Christmas blessings to you all.
Cheers
Glenys

kirstenp, Dec 22, 9:11pm
Never made them before I had to make them gluten free. My daughter makes them and uses the Alison Host gluten free recipe. Hers are usually about 2cm high and people say they are the best brownies they've had. Let me know of you would like the recipe as it doesn't use a baking mix, but different gluten free flours.
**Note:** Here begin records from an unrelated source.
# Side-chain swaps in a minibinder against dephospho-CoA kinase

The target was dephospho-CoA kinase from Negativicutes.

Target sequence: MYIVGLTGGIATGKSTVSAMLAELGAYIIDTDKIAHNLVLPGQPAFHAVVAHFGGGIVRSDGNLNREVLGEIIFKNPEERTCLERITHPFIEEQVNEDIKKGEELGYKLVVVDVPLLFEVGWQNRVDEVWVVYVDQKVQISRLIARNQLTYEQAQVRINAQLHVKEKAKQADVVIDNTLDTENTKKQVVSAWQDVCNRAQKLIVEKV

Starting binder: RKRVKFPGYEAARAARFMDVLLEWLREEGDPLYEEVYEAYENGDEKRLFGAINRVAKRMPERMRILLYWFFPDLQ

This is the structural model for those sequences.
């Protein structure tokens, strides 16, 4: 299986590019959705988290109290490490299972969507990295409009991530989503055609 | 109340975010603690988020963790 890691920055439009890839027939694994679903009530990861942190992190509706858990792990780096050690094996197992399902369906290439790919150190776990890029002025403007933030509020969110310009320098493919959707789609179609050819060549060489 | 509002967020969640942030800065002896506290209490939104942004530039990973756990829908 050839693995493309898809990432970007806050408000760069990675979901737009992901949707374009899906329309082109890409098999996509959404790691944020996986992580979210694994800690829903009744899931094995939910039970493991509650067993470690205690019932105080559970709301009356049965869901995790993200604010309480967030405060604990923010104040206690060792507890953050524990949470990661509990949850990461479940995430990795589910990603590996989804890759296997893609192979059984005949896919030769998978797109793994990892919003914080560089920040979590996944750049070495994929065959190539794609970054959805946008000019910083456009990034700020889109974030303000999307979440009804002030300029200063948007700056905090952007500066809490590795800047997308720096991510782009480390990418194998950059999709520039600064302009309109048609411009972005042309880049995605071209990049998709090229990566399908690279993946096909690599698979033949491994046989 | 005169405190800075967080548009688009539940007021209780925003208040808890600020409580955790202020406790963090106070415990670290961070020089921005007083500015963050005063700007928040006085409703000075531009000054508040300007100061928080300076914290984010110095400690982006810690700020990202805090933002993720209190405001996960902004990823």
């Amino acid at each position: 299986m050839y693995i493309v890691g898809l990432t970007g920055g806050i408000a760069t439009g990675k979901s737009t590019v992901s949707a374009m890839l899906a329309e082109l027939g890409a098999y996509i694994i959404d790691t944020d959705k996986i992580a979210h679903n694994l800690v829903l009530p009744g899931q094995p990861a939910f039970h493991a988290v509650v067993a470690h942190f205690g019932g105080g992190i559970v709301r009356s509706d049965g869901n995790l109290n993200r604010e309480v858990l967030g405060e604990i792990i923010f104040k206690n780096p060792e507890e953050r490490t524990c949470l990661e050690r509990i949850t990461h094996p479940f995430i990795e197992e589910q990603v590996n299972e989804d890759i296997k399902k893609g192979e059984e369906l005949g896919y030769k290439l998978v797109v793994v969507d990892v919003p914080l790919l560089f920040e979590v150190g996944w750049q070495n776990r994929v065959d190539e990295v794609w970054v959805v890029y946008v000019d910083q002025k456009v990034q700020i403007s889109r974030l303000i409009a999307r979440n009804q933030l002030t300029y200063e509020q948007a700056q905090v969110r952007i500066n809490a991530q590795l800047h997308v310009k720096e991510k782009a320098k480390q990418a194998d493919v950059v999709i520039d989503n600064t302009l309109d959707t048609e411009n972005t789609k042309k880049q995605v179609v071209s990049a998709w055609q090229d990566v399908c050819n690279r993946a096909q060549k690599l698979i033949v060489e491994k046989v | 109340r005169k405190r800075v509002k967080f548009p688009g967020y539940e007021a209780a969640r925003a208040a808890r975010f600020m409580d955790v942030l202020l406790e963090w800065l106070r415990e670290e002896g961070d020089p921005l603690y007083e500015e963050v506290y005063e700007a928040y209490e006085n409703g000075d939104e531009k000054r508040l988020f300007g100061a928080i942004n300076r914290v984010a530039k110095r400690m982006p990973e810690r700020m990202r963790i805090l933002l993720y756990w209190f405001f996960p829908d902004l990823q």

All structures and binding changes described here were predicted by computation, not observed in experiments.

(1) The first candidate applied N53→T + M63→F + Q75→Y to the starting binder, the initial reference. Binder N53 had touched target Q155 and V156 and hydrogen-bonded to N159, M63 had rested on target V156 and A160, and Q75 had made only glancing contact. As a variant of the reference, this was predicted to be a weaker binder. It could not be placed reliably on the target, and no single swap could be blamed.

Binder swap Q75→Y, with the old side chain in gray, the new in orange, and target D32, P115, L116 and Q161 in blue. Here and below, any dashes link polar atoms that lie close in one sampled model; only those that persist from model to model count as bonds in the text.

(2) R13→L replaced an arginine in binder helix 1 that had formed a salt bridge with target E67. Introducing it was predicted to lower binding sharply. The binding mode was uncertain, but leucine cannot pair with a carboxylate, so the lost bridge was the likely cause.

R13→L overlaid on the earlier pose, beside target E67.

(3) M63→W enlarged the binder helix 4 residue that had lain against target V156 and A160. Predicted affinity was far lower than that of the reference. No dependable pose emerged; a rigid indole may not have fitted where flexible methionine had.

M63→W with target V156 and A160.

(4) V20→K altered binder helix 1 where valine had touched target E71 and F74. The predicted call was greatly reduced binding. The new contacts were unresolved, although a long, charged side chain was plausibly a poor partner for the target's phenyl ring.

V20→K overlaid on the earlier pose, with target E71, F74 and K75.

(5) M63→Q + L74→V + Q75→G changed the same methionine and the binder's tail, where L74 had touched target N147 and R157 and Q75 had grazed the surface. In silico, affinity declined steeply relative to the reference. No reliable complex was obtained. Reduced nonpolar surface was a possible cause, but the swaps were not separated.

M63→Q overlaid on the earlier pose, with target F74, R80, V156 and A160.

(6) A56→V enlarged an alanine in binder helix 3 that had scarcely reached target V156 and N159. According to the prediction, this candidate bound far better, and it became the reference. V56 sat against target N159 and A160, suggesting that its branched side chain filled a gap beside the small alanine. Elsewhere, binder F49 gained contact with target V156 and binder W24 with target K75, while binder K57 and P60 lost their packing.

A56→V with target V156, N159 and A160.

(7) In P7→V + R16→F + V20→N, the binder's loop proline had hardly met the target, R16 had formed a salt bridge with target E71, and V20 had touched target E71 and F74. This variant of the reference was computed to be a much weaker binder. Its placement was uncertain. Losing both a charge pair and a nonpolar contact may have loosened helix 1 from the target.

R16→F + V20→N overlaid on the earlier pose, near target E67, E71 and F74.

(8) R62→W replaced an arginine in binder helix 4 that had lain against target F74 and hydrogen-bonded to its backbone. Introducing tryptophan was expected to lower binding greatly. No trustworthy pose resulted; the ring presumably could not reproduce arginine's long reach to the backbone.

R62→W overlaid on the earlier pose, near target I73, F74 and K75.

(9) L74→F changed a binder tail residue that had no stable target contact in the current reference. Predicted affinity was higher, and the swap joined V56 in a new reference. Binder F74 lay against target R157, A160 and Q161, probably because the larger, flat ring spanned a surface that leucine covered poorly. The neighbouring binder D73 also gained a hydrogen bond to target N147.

weddingflowers, Dec 22, 9:29pm
Yes I would love the recipe thanks - these will taste ok, but half the mix went up and over the baking tin and now sits on the bottom of the oven!Great oven cleaning at Christmas! The remaining mix has sunk down in the tin,so still will be ok.But I want to be able to perfect the receipe.Cheers and thanks, Glenys

whistlingwings, Dec 26, 2:57am
Just an idea - to stop the mixture spilling over the tin onto the oven bottom trayperhaps you could just eat half the mixture before you put it into the tin - problem solved.

geldof, Dec 26, 3:07am
I made this one of Annabel Langbeins and just used 1 cup of Macro GF flour.
Worked really well.

Annabel Langbein's ULTIMATE CHOCOLATE BROWNIE

Makes about 30 pieces.

2 cups chopped dates
1 tsp baking soda
¾ cup boiling water
200g finely diced butter, at room temperature
4 eggs
2 tsp vanilla extract
2 cups caster sugar
1 cup dark cocoa, sifted
1 cup flour
½ tsp baking powder
250g chocolate chipsordark chocolate, cut into small chunks

Preheat oven to 160°C and line a 30cm x 24cm slice tin with baking paper.
Put dates in a large bowl, add baking soda and boiling water and stir to combine.Add finely diced butter and stir until melted.Leave to stand for 20 minutes.
Mash softened dates with a fork to break them up to a creamy consistency.Stir in the eggs and vanilla until well combined.Stir in the sugar, then add the cocoa, flour and baking powder and stir until smooth.Stir in the chocolate chips or chunks.
Smooth into prepared tin and bake until it is set in the middle and begins to come away from the sides of the tin (about 50 minutes).
Cool before cutting into squares.
Stored in a sealed container it will keep for a couple of weeks.:

geldof, Dec 26, 3:08am
While googling the recipe I saw this post that has been made somewhere on TM recipes

Made the brownies yesterday, but being a coeliac I decided to experiment and changed the flour to the equivalent amount of ground almonds, and increased the baking powder (GF) by 1/2 tsp. Not sure what the original recipe is like but this was delicious. I have made rhubarb couli to serve and yoghurt

Chef_shona_mardle, Nov 27, 2012, 1:26 pm

weddingflowers, Dec 26, 8:46pm
Thanks, I will try that recipe next time I do them.I'm also coeliac - hence the reason for doing them with gluten free flour.Don't you just hate being coeliac!!cheers, Glenys

weddingflowers, Dec 26, 8:48pm
Thanks for that offer - do you really want me to be as big as a house next time you see me !I dont need any help with that sister dear!or is that what you do!love you heaps.

roshu, Dec 26, 9:06pm
Do you belong to Coeliac NZ.! They have lots of people ready to help out with cooking hints and tips.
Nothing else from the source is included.